Death Play. Sounds off-putting, doesn’t it. Or intriguing, if your thoughts and interests quirk towards the dark side. In reality, this highly emotional, very personal work of theatre art, is profound in its depth, while being extraordinarily entertaining, with laughter and angst existing side by side in the moment-to-moment exploration of grief over the loss of loved ones. Written and performed by Lisa Dring, Death Play’s source is her own personal experience and so is a kind of performed memoir and more, dealing as it does with the perception of woman as maiden, mother and crone in all its universality. Toss in as well the specifics of ethnic identity, in Ms. Dring’s case Asian, the genes of her Japanese mother dominant over those of her father with his mongrel-European roots. Death Play is a rare, electric, utterly absorbing evening with a young woman who engages the audience with such affecting intimacy that this writer found himself leaning forward in rapt attention.

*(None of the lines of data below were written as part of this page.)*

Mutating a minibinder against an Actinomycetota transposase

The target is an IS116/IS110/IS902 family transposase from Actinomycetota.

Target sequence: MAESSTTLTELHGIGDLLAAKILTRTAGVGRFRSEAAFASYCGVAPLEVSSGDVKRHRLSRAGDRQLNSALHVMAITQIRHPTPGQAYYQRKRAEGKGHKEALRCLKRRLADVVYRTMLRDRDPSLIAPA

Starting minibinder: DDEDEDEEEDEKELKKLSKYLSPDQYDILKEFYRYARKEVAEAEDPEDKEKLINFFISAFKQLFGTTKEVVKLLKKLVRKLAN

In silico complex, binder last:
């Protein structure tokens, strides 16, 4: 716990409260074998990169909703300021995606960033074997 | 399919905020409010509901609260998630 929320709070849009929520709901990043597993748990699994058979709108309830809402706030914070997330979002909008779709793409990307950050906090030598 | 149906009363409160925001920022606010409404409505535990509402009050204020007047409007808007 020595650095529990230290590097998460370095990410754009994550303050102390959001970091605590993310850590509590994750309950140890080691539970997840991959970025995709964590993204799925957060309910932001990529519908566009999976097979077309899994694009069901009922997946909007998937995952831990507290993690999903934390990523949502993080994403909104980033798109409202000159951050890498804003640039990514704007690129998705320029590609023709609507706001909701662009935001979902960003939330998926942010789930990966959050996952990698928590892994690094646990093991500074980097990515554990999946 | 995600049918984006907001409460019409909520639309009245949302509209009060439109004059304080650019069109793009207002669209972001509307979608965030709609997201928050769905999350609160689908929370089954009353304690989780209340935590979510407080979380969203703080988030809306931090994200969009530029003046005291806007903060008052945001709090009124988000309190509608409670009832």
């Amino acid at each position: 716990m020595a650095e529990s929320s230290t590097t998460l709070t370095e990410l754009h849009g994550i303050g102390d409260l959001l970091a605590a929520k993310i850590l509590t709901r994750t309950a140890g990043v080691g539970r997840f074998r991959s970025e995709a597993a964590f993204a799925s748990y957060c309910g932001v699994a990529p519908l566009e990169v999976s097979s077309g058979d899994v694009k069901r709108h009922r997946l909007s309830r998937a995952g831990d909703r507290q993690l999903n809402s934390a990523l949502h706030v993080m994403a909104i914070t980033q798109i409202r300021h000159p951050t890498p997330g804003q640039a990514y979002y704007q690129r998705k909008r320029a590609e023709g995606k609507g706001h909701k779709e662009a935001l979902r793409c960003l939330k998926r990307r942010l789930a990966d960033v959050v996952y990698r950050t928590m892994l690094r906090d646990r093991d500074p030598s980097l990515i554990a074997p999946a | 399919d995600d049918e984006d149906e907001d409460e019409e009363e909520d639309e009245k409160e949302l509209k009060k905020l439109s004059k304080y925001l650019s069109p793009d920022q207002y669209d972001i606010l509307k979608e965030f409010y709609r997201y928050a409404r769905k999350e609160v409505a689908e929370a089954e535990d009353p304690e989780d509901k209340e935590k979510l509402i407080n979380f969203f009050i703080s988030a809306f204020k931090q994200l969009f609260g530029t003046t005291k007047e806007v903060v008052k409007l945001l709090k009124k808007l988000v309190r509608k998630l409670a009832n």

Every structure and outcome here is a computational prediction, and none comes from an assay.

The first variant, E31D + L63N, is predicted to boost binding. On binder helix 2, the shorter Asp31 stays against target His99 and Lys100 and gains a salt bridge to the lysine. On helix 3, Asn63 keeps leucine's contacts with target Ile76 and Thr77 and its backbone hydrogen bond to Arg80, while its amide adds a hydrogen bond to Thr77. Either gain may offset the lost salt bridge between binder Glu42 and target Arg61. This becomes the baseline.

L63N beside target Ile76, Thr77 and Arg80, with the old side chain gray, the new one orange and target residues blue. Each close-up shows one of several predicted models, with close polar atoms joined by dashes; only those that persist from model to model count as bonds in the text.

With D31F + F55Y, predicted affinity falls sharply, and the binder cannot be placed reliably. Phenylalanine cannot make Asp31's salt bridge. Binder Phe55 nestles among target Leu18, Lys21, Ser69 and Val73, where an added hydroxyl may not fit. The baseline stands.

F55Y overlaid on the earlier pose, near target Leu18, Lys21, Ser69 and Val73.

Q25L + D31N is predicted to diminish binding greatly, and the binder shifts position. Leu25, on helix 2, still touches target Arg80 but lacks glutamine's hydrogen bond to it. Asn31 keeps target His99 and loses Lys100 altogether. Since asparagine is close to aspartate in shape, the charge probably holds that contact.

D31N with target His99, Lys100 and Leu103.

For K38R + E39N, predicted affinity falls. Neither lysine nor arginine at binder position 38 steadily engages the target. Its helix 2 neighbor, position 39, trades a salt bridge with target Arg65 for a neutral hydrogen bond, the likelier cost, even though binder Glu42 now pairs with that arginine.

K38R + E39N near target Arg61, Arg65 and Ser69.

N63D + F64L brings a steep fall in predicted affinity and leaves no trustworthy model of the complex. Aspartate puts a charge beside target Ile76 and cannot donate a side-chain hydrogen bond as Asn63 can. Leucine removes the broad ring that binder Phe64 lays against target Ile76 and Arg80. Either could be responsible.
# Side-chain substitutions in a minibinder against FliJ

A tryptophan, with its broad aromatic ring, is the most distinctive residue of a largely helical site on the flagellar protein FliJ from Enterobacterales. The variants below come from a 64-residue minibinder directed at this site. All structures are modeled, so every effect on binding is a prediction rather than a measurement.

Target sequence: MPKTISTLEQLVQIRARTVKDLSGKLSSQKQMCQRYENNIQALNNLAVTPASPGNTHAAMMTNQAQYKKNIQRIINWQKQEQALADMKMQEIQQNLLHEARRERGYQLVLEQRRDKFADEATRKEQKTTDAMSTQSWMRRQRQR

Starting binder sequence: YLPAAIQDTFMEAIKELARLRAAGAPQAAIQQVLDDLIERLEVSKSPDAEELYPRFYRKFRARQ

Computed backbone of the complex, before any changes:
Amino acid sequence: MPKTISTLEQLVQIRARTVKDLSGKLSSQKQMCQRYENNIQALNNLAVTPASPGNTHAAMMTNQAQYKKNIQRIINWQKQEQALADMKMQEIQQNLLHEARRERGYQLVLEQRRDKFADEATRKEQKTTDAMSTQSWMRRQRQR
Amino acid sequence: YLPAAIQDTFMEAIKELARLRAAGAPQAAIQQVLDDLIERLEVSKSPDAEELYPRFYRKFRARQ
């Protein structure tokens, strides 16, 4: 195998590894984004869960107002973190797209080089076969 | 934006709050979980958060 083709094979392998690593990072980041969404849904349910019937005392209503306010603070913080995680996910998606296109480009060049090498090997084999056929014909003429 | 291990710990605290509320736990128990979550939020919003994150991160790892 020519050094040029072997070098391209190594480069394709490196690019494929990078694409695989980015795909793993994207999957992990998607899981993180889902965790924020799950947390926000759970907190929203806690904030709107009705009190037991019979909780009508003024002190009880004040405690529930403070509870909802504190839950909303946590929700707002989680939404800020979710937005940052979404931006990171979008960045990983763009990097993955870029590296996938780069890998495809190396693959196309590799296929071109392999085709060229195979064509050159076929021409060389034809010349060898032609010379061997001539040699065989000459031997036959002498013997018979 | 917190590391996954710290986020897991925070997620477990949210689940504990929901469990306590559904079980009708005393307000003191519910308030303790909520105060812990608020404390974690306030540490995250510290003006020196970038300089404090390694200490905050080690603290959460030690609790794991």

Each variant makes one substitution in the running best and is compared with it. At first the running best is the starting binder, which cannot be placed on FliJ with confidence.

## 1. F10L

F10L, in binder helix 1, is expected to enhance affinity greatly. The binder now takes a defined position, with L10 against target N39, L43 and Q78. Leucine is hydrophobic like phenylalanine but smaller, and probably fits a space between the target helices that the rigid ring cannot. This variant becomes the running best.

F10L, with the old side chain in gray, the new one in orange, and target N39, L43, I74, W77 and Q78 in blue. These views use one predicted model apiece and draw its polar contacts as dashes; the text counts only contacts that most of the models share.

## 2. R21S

At the beginning, one hears from off stage what can only be the keening of grief, but of a ritualized type. Ms. Dring enters with the bent posture of a classic crone. The keening and the anger of grief, in all its various manifestations, crop up over and over as the actor tells the stories of the death of her father, mother and grandmother, who all died while she was in her mid-twenties. She is angry with her barely-known father, who died in far-off Thailand, for his abandonment, loving him while hating him, mourning the forever-lost opportunity of contact. The mysterious, uncommunicative Japanese grandmother died with stories untold. And her mother died, perhaps unnecessarily, by neglecting a nagging pain that become mortal.
But it is the story of her manifold, contradictory reactions to all this grief that is the most fascinating and entertaining. She tells her personal story with great candor reinforcing her words with dance, movement and mime. She easily shifts from engaging entertainer to the characters of her story. Tour-de-force is not too strong a term for her accomplishment.

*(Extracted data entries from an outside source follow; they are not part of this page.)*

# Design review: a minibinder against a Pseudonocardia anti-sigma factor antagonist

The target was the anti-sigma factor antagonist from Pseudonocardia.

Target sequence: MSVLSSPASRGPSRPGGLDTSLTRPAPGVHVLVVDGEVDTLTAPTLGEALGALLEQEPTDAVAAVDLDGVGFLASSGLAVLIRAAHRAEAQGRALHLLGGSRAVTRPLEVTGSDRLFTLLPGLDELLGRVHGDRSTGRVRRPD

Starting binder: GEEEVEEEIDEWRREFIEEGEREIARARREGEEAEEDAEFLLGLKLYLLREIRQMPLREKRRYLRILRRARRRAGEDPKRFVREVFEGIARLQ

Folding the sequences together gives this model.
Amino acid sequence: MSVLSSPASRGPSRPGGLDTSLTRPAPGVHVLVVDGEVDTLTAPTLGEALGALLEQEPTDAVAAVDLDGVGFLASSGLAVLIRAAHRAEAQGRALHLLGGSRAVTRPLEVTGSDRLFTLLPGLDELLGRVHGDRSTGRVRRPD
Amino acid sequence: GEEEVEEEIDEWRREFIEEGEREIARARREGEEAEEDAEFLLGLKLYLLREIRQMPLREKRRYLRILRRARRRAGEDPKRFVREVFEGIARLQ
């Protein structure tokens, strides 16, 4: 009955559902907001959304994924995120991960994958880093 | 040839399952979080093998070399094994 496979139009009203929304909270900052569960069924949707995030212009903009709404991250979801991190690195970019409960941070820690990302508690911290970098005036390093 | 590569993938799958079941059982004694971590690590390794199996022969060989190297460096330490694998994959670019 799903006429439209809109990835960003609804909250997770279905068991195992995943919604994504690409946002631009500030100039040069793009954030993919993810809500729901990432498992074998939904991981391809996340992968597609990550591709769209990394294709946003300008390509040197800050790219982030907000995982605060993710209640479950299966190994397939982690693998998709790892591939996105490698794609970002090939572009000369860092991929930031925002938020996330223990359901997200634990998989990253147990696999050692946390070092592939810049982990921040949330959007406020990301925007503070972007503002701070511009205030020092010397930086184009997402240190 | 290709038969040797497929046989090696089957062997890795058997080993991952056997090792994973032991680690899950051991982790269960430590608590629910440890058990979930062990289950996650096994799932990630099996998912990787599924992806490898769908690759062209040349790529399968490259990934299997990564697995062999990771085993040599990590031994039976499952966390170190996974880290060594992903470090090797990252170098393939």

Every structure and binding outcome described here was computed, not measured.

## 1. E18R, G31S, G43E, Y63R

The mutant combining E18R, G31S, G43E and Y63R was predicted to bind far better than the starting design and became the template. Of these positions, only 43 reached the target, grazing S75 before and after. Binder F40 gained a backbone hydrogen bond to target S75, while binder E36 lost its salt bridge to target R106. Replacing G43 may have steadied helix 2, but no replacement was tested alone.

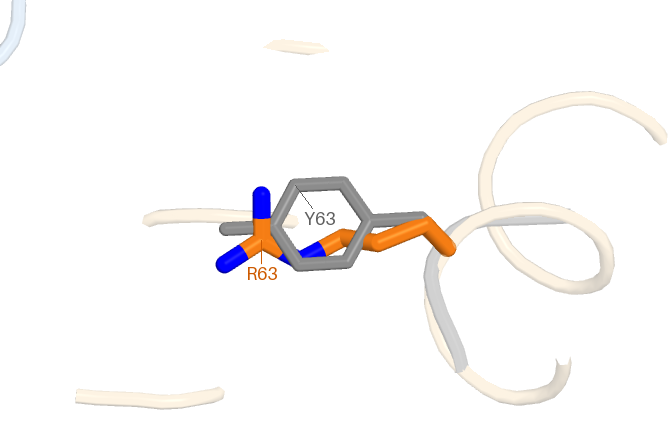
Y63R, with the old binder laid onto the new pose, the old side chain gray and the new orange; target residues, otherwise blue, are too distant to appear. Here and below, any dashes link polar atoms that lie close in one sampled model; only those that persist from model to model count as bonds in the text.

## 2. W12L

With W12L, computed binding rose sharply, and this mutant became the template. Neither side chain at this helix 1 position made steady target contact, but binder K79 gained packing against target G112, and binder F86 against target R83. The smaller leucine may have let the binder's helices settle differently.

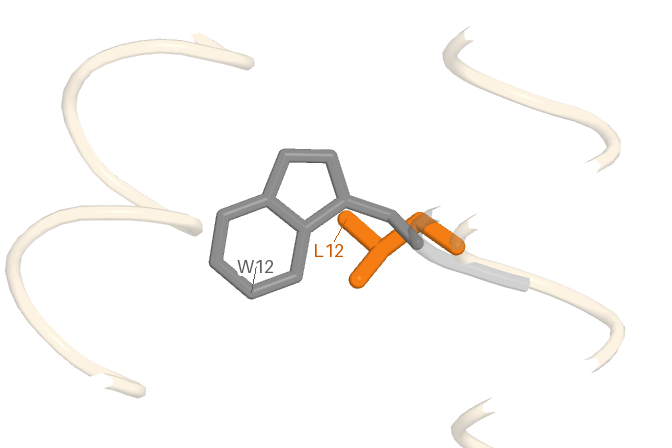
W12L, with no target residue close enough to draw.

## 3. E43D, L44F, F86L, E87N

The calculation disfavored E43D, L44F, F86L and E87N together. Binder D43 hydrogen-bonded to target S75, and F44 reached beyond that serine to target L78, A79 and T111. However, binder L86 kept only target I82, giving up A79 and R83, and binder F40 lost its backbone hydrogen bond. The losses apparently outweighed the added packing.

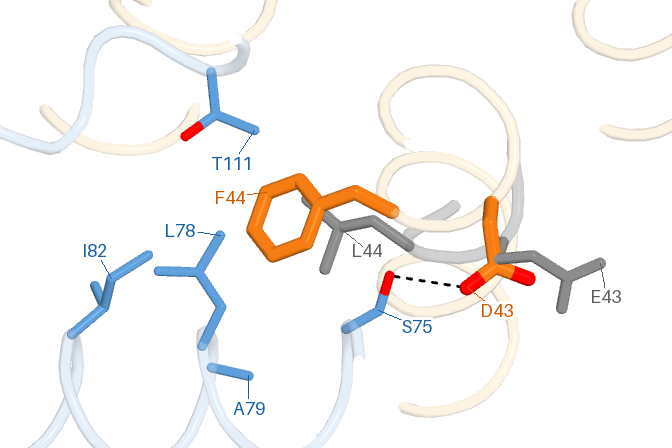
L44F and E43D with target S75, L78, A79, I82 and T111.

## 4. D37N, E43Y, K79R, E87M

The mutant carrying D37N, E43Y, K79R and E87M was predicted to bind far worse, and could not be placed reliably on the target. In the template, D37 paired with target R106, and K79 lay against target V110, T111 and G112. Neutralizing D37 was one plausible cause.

Death Play is smartly directed by Jessica Hanna, with an evocative stage design and lighting by Kirk Wilson. White, the color of death and mourning in Japan, dominates, with white, origami cranes hanging in profusion from the grid, with even more strewn about the stage. Sound design by Jeff Gardner (with additional sound by Ray Salas) is refreshingly subtle and Ms. Dring’s costume by Ann Closs-Farley is ideal for character and movement.
Circle X Theatre Co.’s production of Death Play runs through April 23 at Atwater Village Theatre, 3269 Casitas Avenue, in Los Angeles.